**The problem:**
Look through the entries. Copy each line that has the word "greasy".

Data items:
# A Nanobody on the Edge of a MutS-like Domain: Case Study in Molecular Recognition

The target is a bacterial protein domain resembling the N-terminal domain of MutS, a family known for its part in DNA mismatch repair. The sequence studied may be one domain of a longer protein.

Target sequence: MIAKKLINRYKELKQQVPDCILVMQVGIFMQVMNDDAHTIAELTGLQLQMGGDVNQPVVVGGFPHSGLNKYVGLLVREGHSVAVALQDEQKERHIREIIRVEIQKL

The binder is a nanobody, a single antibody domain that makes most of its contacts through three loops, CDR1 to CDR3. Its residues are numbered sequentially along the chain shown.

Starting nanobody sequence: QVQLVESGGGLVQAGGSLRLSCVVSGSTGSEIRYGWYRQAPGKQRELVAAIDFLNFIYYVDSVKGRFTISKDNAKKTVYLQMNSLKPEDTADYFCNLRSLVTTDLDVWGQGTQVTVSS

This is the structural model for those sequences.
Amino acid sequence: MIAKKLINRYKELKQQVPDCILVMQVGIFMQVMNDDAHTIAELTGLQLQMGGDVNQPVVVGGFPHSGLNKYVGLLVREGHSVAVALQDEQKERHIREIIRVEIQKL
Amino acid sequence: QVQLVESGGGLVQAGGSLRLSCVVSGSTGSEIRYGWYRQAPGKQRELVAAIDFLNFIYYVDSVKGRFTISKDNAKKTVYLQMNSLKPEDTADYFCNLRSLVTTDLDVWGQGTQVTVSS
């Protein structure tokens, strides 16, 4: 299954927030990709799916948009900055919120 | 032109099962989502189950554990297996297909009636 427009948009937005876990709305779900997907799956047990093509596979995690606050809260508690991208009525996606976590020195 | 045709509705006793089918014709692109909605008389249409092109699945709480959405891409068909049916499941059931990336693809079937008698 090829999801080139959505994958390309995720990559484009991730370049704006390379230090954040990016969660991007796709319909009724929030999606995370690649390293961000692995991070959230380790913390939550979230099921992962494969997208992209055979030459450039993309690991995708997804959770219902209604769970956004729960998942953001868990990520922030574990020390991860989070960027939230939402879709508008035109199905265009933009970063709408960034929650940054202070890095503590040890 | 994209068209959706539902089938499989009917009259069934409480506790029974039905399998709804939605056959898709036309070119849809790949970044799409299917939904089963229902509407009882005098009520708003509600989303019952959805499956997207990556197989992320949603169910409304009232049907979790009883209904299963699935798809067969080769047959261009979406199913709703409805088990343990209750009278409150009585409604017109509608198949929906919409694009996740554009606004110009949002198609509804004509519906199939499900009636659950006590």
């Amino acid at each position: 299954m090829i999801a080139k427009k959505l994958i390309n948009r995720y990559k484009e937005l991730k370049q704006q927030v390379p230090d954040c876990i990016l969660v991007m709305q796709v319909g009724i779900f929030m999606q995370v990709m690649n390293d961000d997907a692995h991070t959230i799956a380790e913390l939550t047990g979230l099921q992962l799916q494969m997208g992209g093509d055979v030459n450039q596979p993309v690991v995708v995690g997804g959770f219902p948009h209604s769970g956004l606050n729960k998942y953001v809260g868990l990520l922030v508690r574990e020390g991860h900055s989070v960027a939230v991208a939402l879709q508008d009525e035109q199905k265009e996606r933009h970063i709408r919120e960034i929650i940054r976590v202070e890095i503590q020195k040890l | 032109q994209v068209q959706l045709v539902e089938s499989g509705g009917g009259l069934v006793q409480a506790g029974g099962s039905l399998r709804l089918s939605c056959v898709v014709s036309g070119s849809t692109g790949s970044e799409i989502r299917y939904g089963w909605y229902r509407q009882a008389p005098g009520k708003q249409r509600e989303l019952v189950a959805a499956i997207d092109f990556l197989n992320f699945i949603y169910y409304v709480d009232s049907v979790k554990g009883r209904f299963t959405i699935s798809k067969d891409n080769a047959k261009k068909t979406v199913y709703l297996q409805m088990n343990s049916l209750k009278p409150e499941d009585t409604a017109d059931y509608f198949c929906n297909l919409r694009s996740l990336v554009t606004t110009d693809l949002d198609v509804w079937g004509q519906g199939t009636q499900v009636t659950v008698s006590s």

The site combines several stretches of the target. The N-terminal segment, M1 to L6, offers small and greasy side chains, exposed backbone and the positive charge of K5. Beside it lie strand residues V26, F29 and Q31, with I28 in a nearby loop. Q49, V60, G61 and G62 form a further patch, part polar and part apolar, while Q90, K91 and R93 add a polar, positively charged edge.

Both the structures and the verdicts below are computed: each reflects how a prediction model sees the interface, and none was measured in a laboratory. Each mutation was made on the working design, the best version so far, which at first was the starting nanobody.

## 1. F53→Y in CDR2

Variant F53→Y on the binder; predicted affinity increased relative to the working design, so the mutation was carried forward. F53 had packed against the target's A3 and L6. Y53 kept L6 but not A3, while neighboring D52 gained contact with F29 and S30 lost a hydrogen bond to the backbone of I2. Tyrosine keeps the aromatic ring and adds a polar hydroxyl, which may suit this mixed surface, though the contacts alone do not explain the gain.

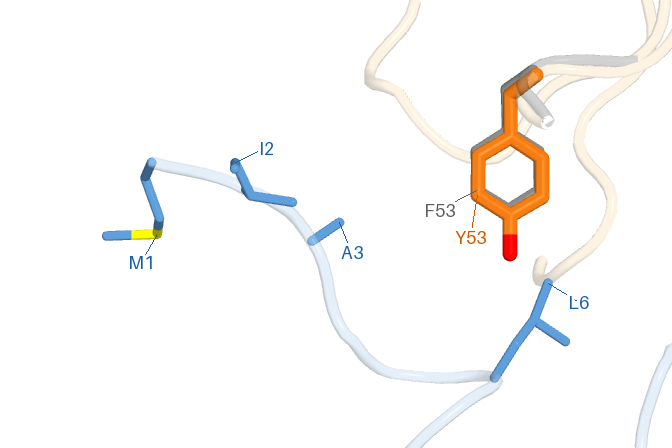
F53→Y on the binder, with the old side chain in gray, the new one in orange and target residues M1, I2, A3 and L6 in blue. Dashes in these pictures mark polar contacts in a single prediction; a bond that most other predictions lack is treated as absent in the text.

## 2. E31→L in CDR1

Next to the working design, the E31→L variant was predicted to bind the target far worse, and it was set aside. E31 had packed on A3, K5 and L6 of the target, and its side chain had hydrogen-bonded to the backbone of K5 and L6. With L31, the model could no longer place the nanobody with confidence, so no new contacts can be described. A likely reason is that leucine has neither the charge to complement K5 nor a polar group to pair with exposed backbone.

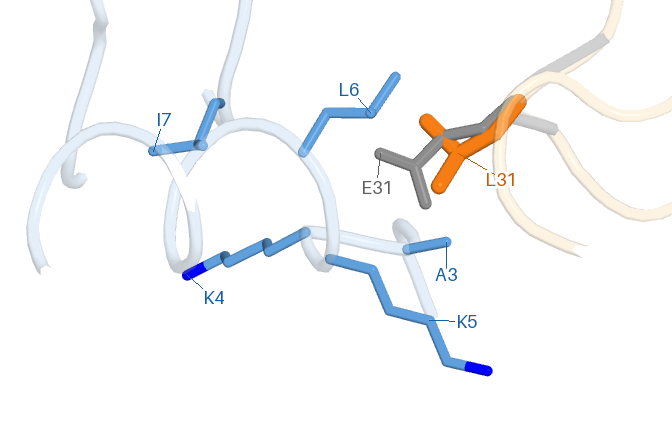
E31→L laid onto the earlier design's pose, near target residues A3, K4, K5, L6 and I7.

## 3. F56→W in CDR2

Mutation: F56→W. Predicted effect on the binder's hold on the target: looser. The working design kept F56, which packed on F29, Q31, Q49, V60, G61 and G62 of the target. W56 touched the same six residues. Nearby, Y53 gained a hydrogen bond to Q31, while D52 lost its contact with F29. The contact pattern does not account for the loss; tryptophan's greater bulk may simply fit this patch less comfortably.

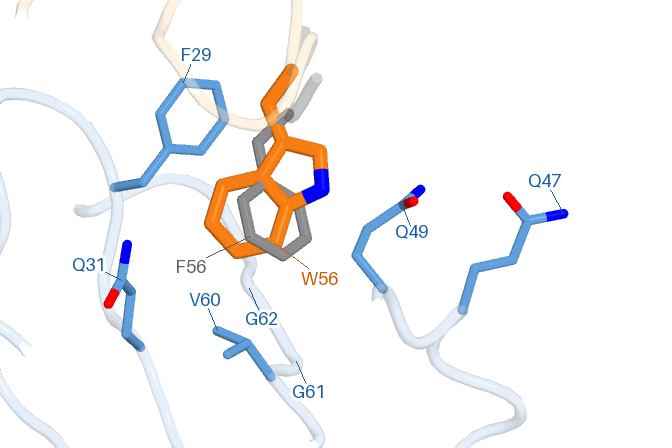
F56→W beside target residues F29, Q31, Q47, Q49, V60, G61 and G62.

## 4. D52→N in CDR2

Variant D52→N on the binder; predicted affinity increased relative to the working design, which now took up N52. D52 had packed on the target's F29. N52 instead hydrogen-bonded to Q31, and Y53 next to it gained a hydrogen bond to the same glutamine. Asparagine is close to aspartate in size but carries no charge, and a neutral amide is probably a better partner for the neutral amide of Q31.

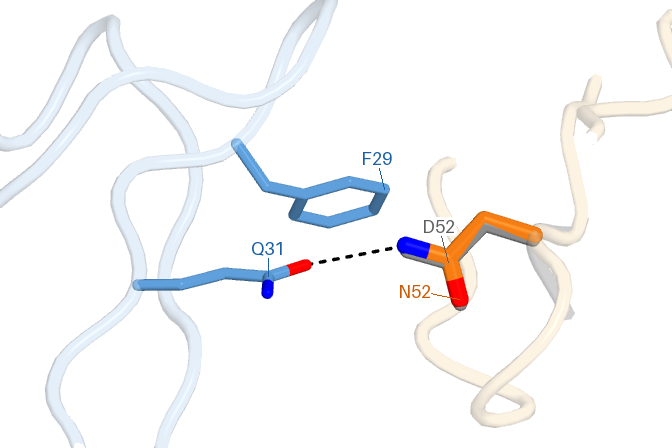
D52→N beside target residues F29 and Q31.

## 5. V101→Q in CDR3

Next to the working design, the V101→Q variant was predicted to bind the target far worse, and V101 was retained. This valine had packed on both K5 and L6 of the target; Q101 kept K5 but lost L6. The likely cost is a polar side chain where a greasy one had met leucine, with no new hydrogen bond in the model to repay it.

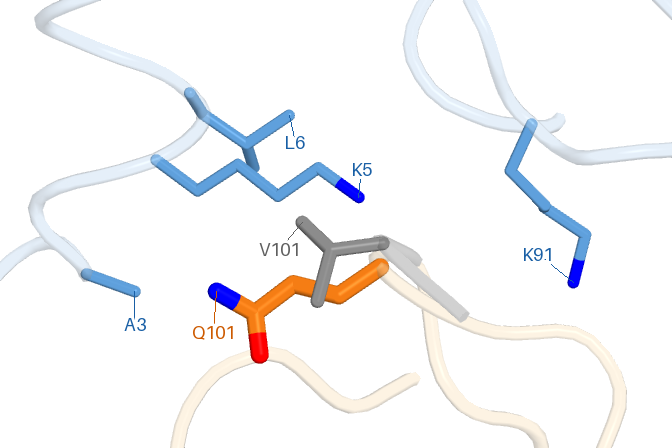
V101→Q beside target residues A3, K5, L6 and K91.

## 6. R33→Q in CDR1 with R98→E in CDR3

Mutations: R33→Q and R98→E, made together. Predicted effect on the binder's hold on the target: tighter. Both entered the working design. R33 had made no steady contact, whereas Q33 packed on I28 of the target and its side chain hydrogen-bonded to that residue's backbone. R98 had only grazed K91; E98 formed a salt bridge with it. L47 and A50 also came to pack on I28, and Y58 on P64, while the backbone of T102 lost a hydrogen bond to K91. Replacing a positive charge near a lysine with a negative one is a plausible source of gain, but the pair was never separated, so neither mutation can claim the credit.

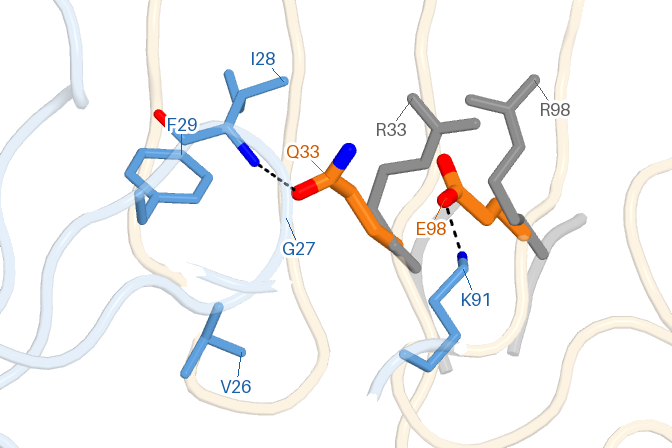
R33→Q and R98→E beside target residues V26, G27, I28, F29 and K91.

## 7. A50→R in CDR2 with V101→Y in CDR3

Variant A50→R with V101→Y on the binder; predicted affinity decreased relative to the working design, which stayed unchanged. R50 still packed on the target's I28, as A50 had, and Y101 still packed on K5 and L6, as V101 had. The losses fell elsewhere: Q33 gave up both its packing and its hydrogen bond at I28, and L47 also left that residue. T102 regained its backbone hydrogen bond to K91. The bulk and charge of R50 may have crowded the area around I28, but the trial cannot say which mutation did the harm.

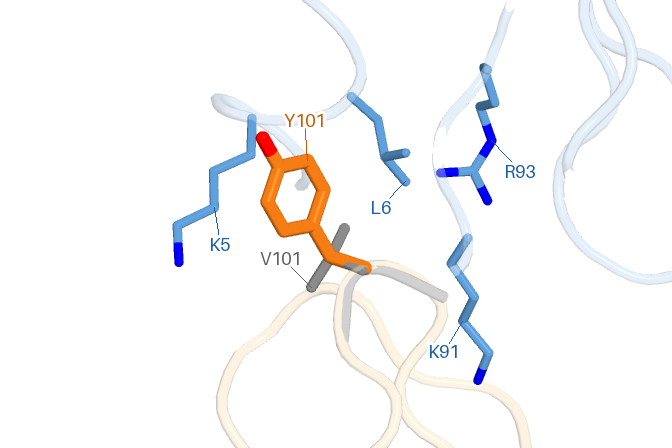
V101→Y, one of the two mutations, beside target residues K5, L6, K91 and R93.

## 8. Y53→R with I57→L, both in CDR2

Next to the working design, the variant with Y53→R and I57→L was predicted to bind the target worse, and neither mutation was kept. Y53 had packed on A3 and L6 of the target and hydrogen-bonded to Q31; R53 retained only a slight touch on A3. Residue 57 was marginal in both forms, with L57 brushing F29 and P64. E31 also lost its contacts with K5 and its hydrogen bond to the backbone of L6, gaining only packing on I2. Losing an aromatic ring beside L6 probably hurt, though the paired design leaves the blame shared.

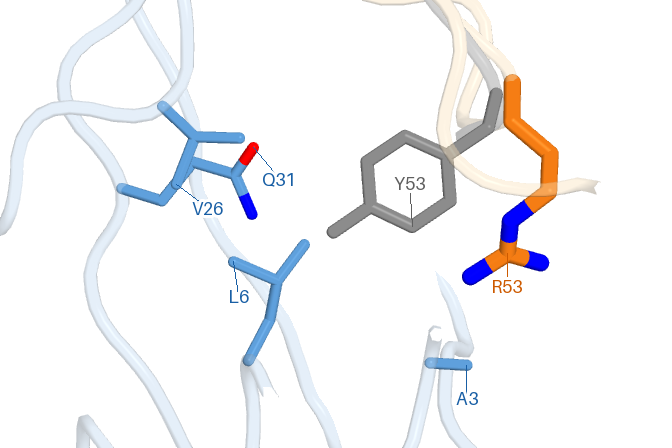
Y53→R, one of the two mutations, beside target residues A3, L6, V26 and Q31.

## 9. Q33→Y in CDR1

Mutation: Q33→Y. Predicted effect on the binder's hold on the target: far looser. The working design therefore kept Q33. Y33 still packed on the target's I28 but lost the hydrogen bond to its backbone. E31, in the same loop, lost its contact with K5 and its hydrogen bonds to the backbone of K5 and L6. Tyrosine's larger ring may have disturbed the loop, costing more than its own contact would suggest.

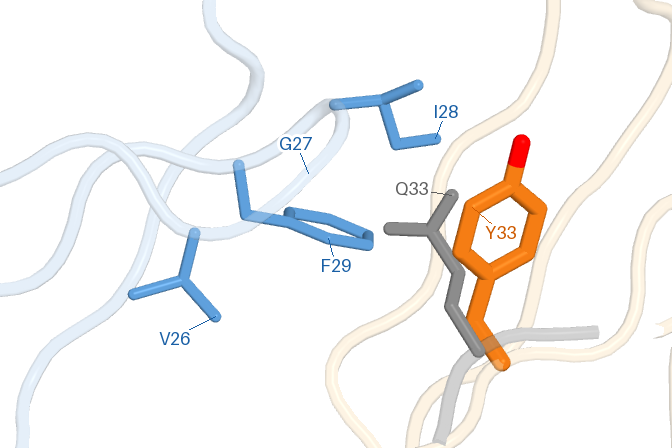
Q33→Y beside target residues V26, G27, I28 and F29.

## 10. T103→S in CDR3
==
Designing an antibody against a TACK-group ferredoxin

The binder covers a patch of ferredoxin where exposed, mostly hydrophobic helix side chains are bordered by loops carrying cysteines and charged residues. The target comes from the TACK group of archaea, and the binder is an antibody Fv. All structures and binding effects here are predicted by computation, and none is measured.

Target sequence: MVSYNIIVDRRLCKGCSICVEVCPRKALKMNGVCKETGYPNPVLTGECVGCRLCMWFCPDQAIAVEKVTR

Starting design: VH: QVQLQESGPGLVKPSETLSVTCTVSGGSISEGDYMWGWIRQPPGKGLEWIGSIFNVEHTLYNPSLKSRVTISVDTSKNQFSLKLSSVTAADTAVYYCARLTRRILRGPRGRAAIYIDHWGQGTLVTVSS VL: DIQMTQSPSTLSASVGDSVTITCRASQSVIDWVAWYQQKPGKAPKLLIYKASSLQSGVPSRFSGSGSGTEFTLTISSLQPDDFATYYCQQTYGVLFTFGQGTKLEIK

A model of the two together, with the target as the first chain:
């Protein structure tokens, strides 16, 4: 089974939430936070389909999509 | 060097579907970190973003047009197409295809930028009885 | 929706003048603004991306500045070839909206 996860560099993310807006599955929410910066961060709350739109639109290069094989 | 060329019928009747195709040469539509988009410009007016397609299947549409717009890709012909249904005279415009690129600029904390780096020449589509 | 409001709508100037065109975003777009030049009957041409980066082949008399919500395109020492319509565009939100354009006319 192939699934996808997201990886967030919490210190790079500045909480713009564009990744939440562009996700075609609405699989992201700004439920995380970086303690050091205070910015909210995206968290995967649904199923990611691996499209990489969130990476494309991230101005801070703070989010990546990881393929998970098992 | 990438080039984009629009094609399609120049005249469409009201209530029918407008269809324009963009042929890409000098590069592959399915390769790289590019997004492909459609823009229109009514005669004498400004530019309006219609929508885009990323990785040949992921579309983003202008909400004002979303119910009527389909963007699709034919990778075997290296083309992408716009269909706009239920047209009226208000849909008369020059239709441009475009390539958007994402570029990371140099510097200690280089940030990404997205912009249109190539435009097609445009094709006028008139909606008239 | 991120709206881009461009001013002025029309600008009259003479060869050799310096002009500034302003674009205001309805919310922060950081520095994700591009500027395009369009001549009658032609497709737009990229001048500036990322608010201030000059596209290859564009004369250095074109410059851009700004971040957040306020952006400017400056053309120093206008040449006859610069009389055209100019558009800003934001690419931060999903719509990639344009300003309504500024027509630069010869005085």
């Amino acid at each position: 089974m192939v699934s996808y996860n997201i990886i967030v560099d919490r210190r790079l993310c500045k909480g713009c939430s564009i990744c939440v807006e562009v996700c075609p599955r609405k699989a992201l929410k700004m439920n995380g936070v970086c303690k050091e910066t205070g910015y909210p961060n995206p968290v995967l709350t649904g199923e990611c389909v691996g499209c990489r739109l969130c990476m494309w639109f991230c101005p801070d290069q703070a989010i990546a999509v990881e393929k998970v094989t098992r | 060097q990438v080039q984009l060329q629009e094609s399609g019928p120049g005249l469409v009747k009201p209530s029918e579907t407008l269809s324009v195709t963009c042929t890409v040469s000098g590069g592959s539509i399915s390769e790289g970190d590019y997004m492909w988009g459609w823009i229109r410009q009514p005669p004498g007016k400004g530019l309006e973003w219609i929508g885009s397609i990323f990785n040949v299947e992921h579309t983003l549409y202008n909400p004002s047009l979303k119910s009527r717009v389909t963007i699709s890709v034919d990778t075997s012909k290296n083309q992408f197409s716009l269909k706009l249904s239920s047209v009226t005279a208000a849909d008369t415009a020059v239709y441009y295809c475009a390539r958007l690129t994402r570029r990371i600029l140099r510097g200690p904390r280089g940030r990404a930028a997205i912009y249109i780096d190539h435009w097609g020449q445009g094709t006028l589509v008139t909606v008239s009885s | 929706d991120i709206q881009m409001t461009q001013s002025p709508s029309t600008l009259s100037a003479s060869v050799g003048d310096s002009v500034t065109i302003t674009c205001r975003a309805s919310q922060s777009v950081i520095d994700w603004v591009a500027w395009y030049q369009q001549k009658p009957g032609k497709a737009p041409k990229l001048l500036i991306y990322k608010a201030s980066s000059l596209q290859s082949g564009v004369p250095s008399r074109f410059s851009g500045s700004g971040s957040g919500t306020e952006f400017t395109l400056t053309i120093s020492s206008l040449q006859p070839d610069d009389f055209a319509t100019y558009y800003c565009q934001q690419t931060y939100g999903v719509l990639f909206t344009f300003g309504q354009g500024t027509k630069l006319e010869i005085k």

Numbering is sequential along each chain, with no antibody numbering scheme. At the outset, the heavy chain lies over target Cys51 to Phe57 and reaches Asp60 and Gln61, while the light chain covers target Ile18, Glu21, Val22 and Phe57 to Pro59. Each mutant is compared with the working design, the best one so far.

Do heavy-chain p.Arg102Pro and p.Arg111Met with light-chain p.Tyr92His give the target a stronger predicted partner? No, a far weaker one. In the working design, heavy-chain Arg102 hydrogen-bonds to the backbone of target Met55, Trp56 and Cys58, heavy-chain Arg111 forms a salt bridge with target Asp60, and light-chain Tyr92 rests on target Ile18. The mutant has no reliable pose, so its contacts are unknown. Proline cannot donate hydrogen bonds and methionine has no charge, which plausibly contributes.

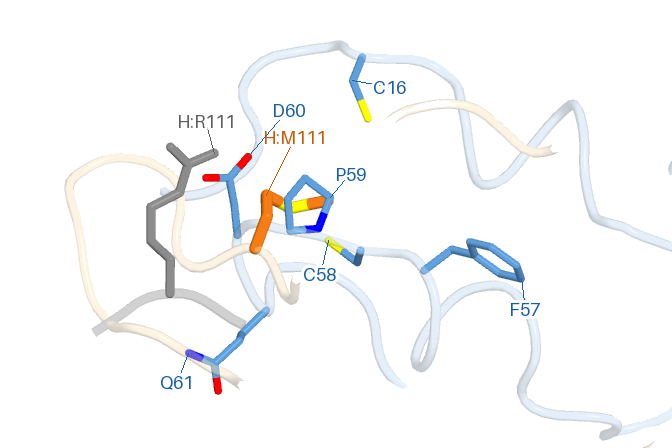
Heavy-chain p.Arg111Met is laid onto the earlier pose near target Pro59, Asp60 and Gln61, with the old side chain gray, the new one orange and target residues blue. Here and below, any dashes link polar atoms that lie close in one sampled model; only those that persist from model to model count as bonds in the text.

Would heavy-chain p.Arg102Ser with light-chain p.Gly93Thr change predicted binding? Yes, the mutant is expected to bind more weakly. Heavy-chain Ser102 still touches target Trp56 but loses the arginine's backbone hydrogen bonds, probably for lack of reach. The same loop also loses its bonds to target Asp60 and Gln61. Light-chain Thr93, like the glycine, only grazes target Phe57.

**Answer below:**
The site combines several stretches of the target. The N-terminal segment, M1 to L6, offers small and greasy side chains, exposed backbone and the positive charge of K5. Beside it lie strand residues V26, F29 and Q31, with I28 in a nearby loop. Q49, V60, G61 and G62 form a further patch, part polar and part apolar, while Q90, K91 and R93 add a polar, positively charged edge.
Next to the working design, the V101→Q variant was predicted to bind the target far worse, and V101 was retained. This valine had packed on both K5 and L6 of the target; Q101 kept K5 but lost L6. The likely cost is a polar side chain where a greasy one had met leucine, with no new hydrogen bond in the model to repay it.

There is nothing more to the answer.